We now move to the examination of the Big Five personality traits (see columns 4 to 8 of panel B). Our main result is that parents’ exposure to conflict during the Second Intifada reduces children’s level of conscientiousness by 0.23 standard deviations. In light of the evidence reported in Table 4, this finding suggests another important channel, possibly related to the “externalizing” problems channel. Extraversion, agreeableness and neuroticism also seem to be affected by family exposure to conflict. However, as demonstrated in Table 4, these personality traits show no significant correlation with GPA, once cognitive skills and the other personality dimensions are controlled for. The remaining personality trait, openness, is instead not affected by the exposure to conflict.Footnote 23

6 Conclusion

In this paper, we answer two related questions: does a family’s exposure to violent political conflict affect the educational attainment of its children not only in the short- but also in the long-run? And if so, can we identify important channels that could be addressed to mitigate the adverse effects of political conflicts on educational outcomes?

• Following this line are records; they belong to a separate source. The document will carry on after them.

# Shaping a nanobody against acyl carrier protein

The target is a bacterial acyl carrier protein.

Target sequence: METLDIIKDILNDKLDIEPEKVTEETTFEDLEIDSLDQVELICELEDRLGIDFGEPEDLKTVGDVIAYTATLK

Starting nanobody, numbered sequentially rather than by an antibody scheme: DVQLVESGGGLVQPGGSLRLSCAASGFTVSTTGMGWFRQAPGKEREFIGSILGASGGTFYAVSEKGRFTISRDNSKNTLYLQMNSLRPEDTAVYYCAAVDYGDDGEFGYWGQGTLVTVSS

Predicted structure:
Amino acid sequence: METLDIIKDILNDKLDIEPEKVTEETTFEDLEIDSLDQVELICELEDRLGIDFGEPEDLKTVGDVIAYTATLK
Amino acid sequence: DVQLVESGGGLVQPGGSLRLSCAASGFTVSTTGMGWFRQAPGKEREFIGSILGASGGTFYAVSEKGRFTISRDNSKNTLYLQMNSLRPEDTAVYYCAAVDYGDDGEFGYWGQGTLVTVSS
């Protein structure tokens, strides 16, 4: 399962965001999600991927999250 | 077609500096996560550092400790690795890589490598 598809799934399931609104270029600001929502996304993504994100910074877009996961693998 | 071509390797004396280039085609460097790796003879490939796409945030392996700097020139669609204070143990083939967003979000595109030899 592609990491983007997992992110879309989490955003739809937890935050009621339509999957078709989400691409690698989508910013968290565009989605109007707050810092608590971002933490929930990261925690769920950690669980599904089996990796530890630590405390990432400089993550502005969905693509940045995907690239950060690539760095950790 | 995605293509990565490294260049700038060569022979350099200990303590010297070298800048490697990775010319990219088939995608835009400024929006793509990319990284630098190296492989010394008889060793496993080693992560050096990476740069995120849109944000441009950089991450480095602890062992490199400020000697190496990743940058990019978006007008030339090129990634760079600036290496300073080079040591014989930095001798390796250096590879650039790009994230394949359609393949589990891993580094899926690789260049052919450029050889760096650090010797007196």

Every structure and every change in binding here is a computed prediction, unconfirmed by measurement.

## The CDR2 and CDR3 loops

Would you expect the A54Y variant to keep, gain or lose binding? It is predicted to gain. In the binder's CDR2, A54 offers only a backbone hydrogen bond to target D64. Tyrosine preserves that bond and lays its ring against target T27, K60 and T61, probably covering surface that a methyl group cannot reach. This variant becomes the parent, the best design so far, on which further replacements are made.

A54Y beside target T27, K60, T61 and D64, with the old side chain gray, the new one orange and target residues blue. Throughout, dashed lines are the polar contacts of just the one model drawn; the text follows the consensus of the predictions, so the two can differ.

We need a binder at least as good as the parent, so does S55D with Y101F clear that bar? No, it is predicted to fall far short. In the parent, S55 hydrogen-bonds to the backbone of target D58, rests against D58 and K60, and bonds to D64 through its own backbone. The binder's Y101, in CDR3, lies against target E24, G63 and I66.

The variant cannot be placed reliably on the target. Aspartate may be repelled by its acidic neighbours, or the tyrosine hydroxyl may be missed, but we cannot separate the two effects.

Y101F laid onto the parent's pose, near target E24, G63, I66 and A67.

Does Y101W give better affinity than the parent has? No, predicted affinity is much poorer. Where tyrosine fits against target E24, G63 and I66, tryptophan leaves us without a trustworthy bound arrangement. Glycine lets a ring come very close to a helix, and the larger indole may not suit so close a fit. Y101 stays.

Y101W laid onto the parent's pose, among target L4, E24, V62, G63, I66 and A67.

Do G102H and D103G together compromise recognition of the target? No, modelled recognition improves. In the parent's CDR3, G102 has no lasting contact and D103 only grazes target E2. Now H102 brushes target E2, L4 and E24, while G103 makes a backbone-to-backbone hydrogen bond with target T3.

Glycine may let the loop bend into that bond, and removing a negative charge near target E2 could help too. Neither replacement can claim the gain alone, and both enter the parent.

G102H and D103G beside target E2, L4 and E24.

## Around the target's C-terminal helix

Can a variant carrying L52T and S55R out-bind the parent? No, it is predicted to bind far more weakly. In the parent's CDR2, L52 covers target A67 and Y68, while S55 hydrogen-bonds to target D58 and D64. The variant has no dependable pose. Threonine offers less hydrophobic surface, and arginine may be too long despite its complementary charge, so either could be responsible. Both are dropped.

Our paper contributes to the literature on long-run effects of early-childhood exposure to violence by exploring the role of cognitive and non-cognitive skill development as mechanism through which conflict exposure may affect educational attainment.

We provide new evidence that household exposure to conflict during the Second Intifada has long-term impacts on the human capital of students in the West Bank. Specifically, we examine the effect of house searches or occupations by the Israeli army between 2000 and 2005 on students’ grade point averages in primary school (grades 5 to 9) in 2013.

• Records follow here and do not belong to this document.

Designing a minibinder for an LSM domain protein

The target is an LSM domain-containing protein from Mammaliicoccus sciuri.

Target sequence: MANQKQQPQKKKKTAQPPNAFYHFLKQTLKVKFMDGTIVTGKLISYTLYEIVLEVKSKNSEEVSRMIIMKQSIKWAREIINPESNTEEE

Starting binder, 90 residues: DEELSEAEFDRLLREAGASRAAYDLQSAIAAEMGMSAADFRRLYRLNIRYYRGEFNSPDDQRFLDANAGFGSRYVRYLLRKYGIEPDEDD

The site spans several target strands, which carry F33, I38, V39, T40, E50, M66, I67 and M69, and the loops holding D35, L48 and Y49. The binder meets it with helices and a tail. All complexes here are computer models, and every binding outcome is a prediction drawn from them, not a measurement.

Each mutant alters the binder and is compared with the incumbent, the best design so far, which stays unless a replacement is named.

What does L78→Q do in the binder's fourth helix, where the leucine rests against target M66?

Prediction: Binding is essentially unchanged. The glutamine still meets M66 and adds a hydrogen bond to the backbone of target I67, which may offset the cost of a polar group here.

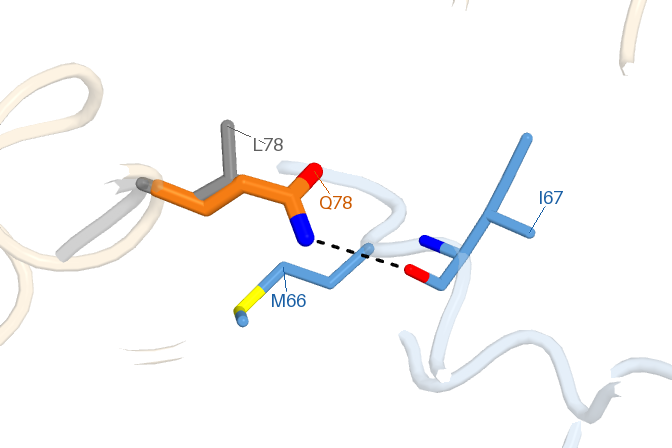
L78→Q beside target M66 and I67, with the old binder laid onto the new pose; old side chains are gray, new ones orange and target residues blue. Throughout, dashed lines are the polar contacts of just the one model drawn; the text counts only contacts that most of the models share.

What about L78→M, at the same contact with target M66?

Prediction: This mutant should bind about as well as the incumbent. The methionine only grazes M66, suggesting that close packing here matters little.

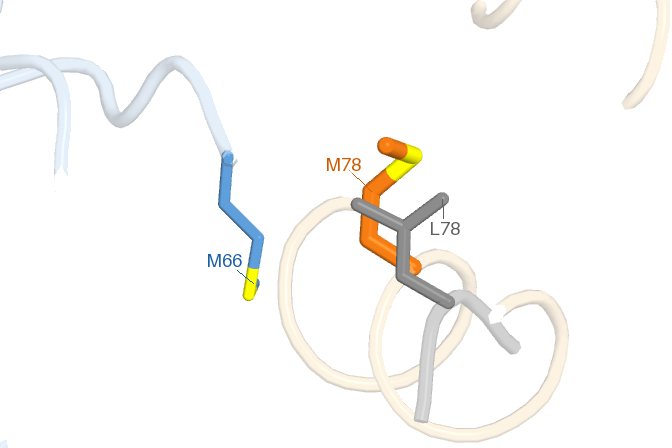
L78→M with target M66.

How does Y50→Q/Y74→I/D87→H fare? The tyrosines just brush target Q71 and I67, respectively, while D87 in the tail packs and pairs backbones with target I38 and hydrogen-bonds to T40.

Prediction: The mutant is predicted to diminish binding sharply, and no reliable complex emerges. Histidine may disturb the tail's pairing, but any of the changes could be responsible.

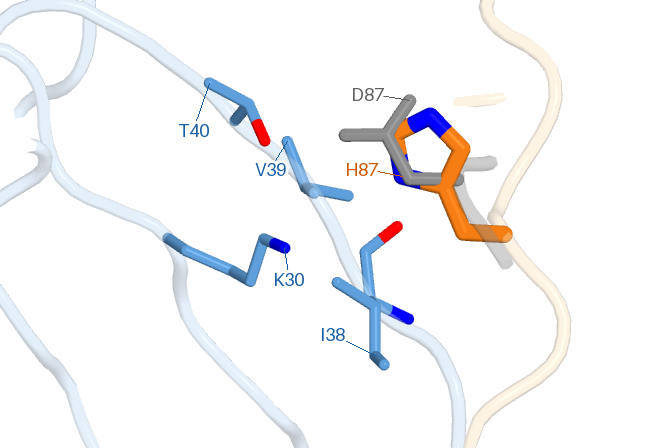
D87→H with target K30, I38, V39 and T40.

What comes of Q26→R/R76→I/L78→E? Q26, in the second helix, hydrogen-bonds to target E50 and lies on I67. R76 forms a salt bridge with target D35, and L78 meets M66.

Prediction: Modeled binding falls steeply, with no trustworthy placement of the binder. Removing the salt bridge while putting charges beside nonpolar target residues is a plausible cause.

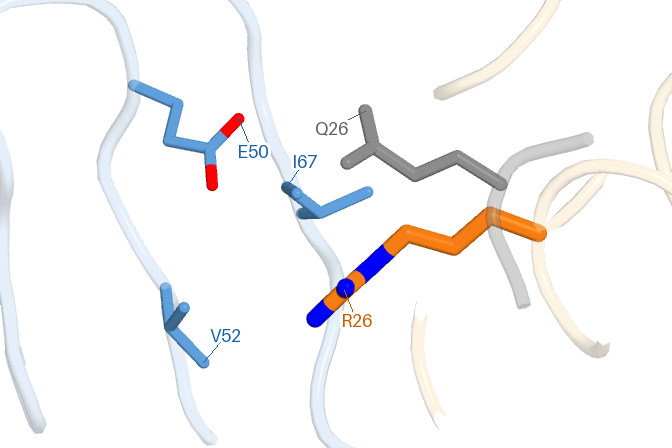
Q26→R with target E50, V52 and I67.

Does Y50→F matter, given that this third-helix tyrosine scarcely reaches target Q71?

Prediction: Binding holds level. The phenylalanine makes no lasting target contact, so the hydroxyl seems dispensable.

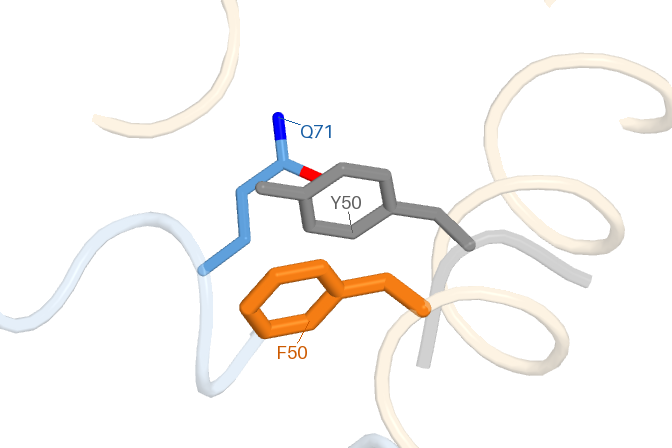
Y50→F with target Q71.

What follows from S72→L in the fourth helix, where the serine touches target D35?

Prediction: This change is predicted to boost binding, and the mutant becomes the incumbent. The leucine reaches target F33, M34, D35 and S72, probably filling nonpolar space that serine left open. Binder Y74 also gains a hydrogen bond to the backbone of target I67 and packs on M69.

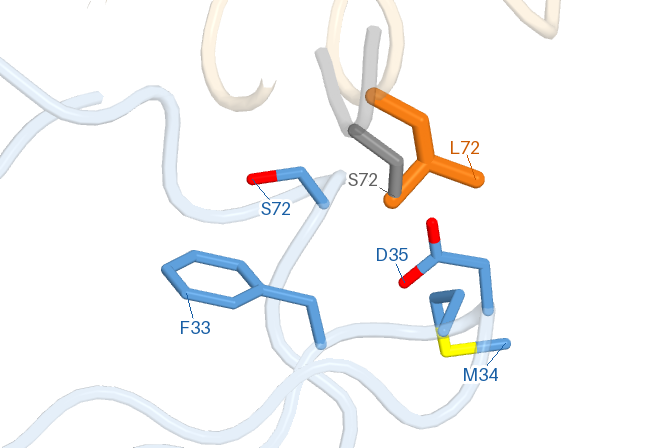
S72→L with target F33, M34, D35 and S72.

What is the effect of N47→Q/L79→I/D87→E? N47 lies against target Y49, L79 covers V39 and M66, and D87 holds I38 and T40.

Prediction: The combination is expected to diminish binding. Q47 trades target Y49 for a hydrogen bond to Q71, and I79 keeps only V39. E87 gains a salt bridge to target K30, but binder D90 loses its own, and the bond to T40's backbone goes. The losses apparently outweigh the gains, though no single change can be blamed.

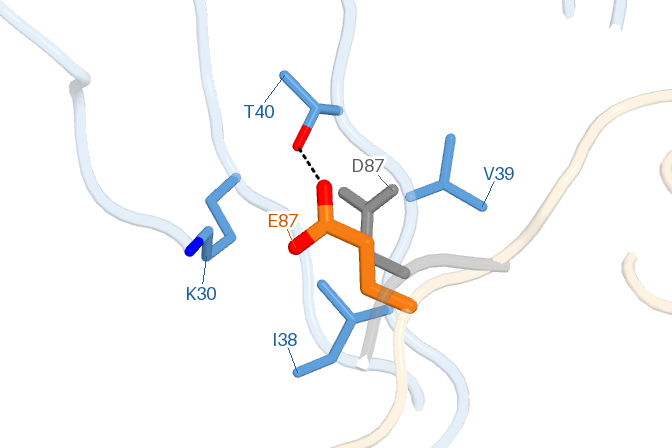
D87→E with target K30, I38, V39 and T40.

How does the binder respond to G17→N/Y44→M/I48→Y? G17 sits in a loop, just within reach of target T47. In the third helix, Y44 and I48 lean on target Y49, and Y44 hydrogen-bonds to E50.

Our identification strategy exploits the variation in the locality-level number of Palestinian fatalities during the Second Intifada as an arguably exogenous determinant of a family’s exposure to conflict-related events. According to our estimates, one additional event reduces their children’s GPA by approximately 35% of a standard deviation of the grade point average distribution. This result is quantitatively robust to a large number of specification changes. We also show that the effect of exposure to conflict is concentrated in the bottom and middle of the GPA distribution. In contrast, only small insignificant effects can be shown for the likelihood of being in the top quartile of the distribution.

As regards the potential mechanisms, we estimate the effect of exposure to violence on detailed measures of cognitive and non-cognitive skills. We find no effect of exposure on performance in a long and thorough cognitive skills (IQ) test. In contrast, important non-cognitive correlates of educational achievement, such as externalizing behavior problems and conscientiousness, appear to be affected. This result is in line with the findings on the effect of early education programs. For instance, with regard to the Perry Preschool Program, Heckman et al. (2013) conclude: “Although Perry did not produce long run gains in IQ, it did create persistent improvements in personality skills. The Perry program substantially improved externalizing behaviors (aggressive, antisocial, and rule-breaking behaviors)” (p. 2053). It almost appears as if exposure to conflict did the same—with a negative sign: although exposure is not detrimental to IQ, it leads to worse personality skills, which in turn affect educational attainment and other future outcomes.

Finally, in terms of policy recommendations, our paper suggests that children whose families have been exposed to conflict should be identified and invited to participate in interventions that are designed to improve social skills and self-control. Such interventions will likely lead to better educational attainment in school and possibly better labor market outcomes. When this is not possible during a conflict, children should be the main focus of interventions in the post-conflict recovery period.